96160
Pt-focused hlth risk assmt
Administration of a patient-focused health risk assessment instrument, with scoring and documentation, per standardized tool. CMS 2026 wRVU 0.05. The patient-completed HRA used at preventive visits, AWVs, and chronic disease management encounters.
When to use it
Use 96160 when a standardized, validated patient-focused health risk assessment instrument is administered to the patient and scored. Common tools: HRA-Plus, ACG, Risk Pathfinder, Welltok HRA, validated wellness HRAs.
Full guidance
Most commonly used at the AWV (G0438 or G0439) where an HRA is structurally required. The respondent is the patient themselves. Each separately administered standardized tool counts as one unit. Companion code 96161 is the caregiver-focused version (caregiver fills out the HRA on behalf of a dependent patient).
Documentation checklist
- ✓Name of the validated HRA tool used.
- ✓Numeric score or domain-level interpretation.
- ✓Action plan based on findings (referrals, lifestyle counseling, follow-up testing).
- ✓Document the respondent as the patient (not the caregiver — that's 96161).
- ✓Tool should be evidence-based and validated; internally-built questionnaires don't qualify.
Common pitfalls
- !Confused with 96161 (caregiver-focused). Pick by respondent: patient = 96160, caregiver = 96161.
- !Billing 96160 when no formal HRA was administered. Free-text social history doesn't count.
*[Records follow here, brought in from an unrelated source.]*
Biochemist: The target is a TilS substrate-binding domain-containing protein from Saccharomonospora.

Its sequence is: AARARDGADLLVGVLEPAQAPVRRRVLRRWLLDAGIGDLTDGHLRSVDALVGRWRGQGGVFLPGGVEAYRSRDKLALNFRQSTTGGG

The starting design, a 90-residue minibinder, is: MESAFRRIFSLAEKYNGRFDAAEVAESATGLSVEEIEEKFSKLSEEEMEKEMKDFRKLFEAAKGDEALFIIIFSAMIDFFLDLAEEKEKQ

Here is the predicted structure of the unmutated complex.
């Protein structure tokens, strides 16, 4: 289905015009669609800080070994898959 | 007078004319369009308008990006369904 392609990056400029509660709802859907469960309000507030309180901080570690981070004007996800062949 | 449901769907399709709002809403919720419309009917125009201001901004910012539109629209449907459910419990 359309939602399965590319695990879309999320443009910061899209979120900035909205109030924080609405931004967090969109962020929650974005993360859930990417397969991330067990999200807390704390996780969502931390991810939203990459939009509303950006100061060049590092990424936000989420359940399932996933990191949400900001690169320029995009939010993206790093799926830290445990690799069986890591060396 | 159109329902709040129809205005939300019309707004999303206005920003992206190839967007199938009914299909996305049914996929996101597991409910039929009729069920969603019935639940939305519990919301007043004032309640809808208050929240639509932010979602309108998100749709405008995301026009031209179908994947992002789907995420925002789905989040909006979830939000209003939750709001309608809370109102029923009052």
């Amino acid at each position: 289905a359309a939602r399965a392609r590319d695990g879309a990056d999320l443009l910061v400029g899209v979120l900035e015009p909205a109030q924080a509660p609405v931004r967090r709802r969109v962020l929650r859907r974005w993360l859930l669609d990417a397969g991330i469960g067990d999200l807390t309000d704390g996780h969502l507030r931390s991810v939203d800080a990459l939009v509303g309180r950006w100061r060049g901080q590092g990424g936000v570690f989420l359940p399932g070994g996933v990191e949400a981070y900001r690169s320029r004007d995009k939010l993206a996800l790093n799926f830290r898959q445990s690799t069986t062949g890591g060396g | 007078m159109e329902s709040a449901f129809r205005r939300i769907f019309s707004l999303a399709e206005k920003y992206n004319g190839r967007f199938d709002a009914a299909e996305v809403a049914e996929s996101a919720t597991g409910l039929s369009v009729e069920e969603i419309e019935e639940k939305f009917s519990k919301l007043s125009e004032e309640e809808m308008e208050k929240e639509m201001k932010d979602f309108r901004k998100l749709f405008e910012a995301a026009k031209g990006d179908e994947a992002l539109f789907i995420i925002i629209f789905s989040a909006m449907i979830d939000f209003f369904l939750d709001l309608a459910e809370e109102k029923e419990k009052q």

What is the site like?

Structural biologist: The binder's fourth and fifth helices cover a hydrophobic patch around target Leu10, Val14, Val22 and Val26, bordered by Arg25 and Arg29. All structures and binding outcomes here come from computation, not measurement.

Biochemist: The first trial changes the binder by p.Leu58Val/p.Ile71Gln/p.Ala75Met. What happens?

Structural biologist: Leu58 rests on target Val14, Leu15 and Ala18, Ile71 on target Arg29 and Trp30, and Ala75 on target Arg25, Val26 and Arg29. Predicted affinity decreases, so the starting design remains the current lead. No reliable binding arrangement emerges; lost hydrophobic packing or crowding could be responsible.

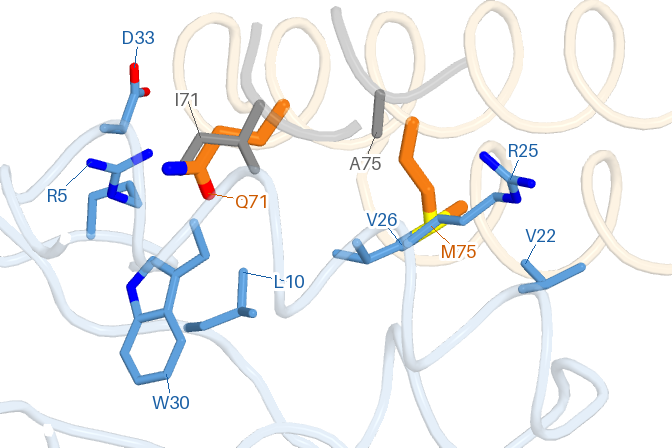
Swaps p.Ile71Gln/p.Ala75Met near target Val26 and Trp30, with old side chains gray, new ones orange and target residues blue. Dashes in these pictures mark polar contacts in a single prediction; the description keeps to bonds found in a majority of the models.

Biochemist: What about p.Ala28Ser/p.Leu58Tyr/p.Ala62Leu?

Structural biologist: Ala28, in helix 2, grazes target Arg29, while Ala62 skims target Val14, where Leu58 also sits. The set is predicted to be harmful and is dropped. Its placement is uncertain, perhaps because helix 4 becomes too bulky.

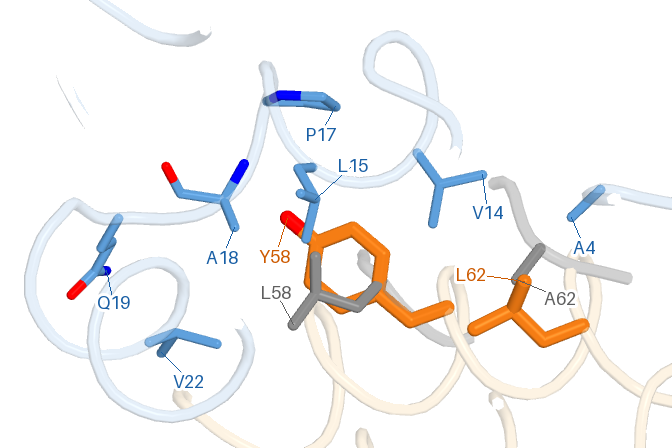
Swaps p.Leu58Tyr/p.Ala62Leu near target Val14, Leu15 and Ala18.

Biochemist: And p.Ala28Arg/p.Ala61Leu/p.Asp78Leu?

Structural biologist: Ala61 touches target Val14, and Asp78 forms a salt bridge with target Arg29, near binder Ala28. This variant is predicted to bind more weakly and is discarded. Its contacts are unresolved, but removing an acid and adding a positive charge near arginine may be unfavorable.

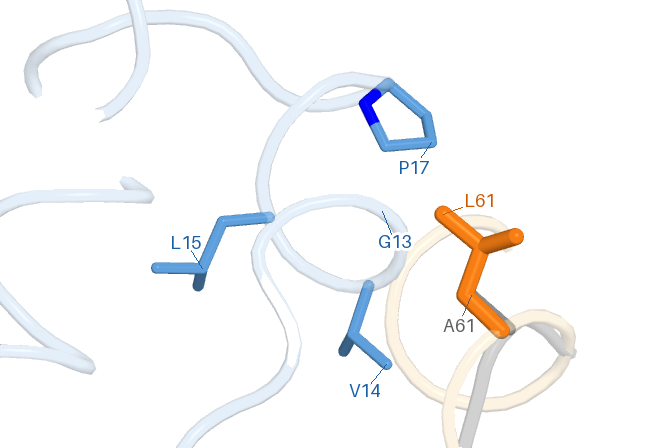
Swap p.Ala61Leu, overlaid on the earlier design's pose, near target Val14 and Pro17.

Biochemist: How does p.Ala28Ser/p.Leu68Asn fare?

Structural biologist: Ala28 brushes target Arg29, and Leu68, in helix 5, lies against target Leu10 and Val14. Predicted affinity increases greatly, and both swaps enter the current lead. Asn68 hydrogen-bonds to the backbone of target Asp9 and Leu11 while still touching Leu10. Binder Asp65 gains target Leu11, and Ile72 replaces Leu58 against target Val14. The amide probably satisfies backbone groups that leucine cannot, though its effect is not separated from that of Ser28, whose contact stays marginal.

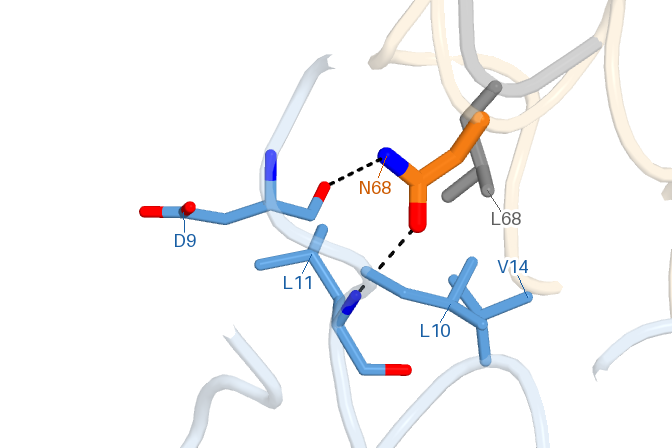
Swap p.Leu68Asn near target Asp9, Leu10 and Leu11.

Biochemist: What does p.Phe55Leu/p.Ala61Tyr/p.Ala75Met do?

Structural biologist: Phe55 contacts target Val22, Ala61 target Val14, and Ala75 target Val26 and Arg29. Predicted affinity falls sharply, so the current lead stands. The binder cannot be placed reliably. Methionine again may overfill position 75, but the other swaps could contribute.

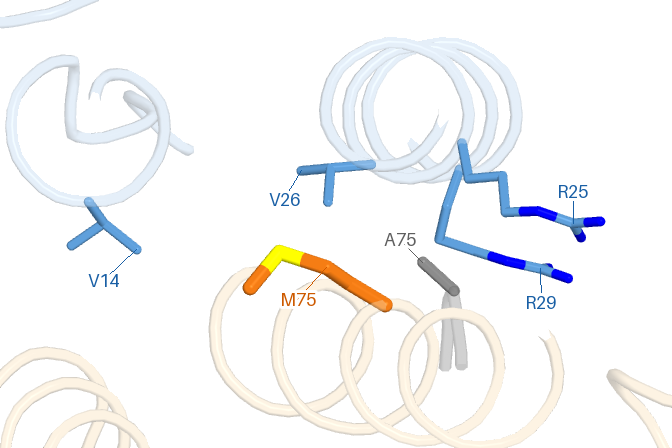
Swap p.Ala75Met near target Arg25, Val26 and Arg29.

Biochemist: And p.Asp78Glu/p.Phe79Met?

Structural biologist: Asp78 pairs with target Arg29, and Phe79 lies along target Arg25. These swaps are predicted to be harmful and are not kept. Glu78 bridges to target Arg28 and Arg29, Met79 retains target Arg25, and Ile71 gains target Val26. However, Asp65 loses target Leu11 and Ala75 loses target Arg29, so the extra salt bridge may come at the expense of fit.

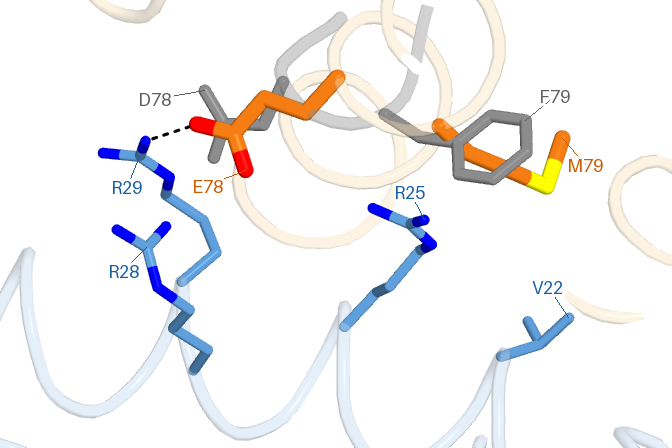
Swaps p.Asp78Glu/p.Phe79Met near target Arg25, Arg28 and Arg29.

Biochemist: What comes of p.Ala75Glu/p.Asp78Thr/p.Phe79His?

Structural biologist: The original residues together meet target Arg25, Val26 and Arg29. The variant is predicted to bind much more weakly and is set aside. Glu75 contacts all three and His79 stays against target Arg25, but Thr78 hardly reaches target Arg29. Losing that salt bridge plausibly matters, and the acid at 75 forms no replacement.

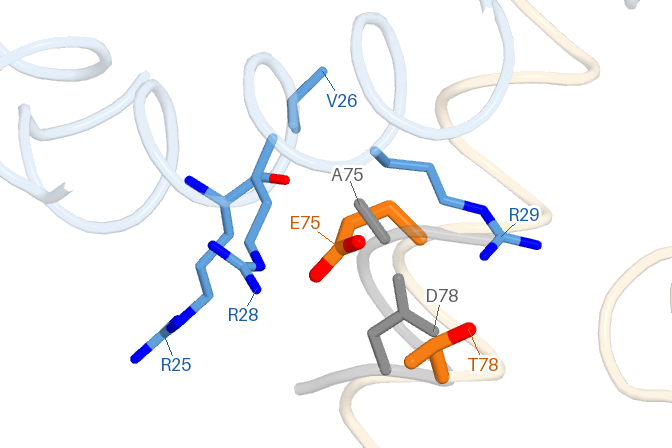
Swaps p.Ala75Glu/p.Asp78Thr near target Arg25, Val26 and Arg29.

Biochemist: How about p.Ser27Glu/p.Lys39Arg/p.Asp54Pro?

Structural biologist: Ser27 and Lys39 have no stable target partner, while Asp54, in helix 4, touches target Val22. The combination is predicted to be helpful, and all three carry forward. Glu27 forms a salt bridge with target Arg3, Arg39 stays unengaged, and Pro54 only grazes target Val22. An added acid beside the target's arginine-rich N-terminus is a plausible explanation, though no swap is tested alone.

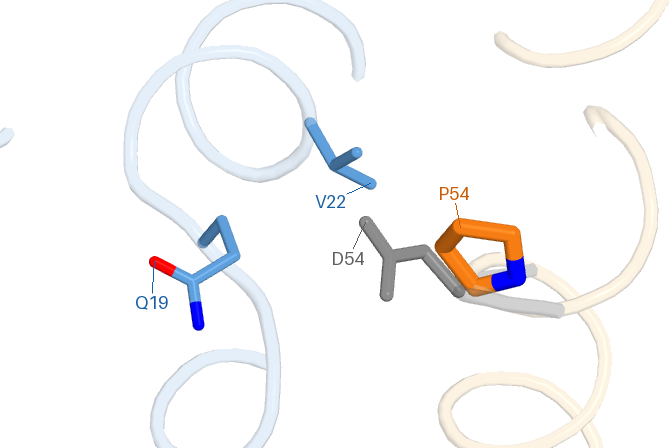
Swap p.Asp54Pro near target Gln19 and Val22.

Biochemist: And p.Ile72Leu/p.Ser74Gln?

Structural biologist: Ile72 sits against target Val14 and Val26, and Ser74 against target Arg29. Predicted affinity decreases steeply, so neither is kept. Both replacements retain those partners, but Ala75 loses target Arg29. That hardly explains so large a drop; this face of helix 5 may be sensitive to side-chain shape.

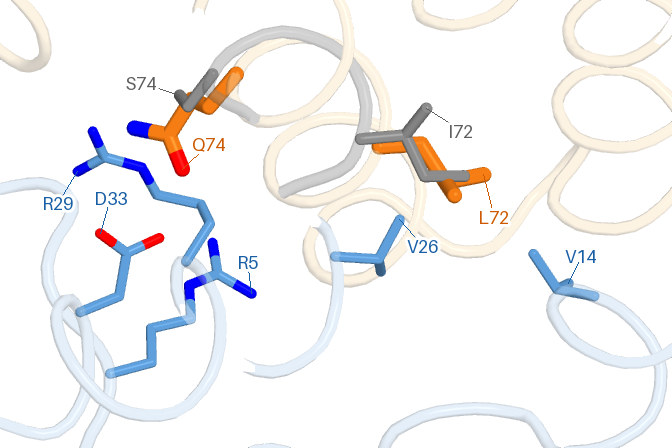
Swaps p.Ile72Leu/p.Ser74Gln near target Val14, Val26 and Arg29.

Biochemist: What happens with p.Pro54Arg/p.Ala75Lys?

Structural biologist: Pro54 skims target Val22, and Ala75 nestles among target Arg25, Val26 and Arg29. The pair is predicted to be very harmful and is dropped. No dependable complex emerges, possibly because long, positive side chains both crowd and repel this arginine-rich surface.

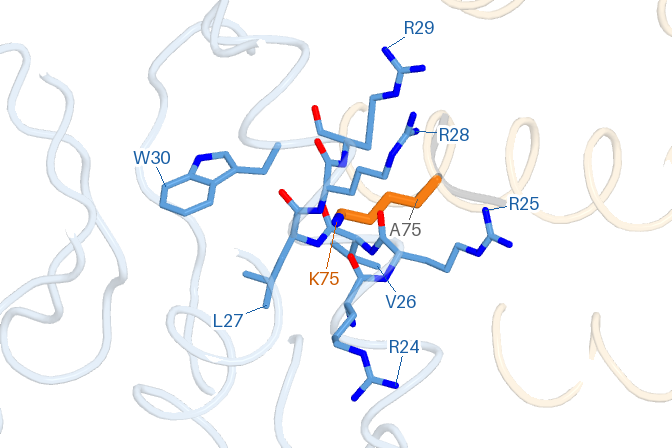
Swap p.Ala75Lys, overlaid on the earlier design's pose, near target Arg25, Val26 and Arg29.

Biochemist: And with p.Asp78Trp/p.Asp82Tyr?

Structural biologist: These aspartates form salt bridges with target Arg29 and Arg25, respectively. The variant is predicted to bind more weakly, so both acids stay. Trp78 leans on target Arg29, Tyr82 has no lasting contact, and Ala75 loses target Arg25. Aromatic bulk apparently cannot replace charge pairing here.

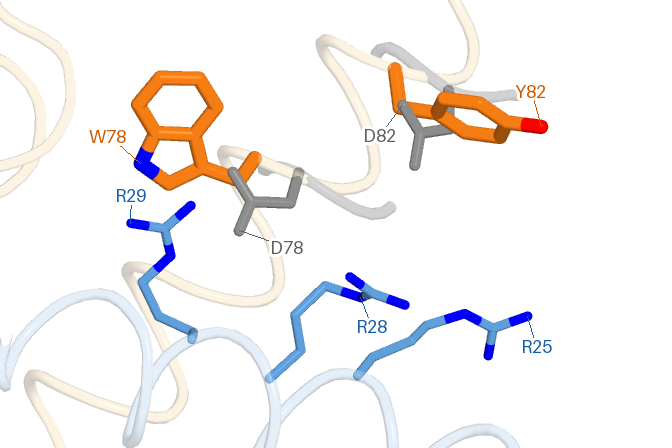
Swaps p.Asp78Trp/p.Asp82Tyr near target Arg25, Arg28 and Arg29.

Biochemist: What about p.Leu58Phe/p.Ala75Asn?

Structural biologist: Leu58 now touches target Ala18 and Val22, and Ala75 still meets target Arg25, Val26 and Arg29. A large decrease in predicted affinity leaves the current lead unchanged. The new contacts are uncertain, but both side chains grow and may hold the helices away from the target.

- !Forgetting to bill 96160 at AWV visits where an HRA is administered (it's structurally required, and 96160 is separately billable).
- !Using a non-validated tool. Stick to recognized HRAs.
- !Missing the action plan. The action plan based on results is part of the structural deliverable.
Payer notes
Medicare covers 96160 when administered at appropriate preventive visits. Medicare Advantage plans typically follow Medicare. Commercial payers vary; many cover 96160 as part of routine adult preventive care. Documentation of the standardized tool name and score is critical for audit defense.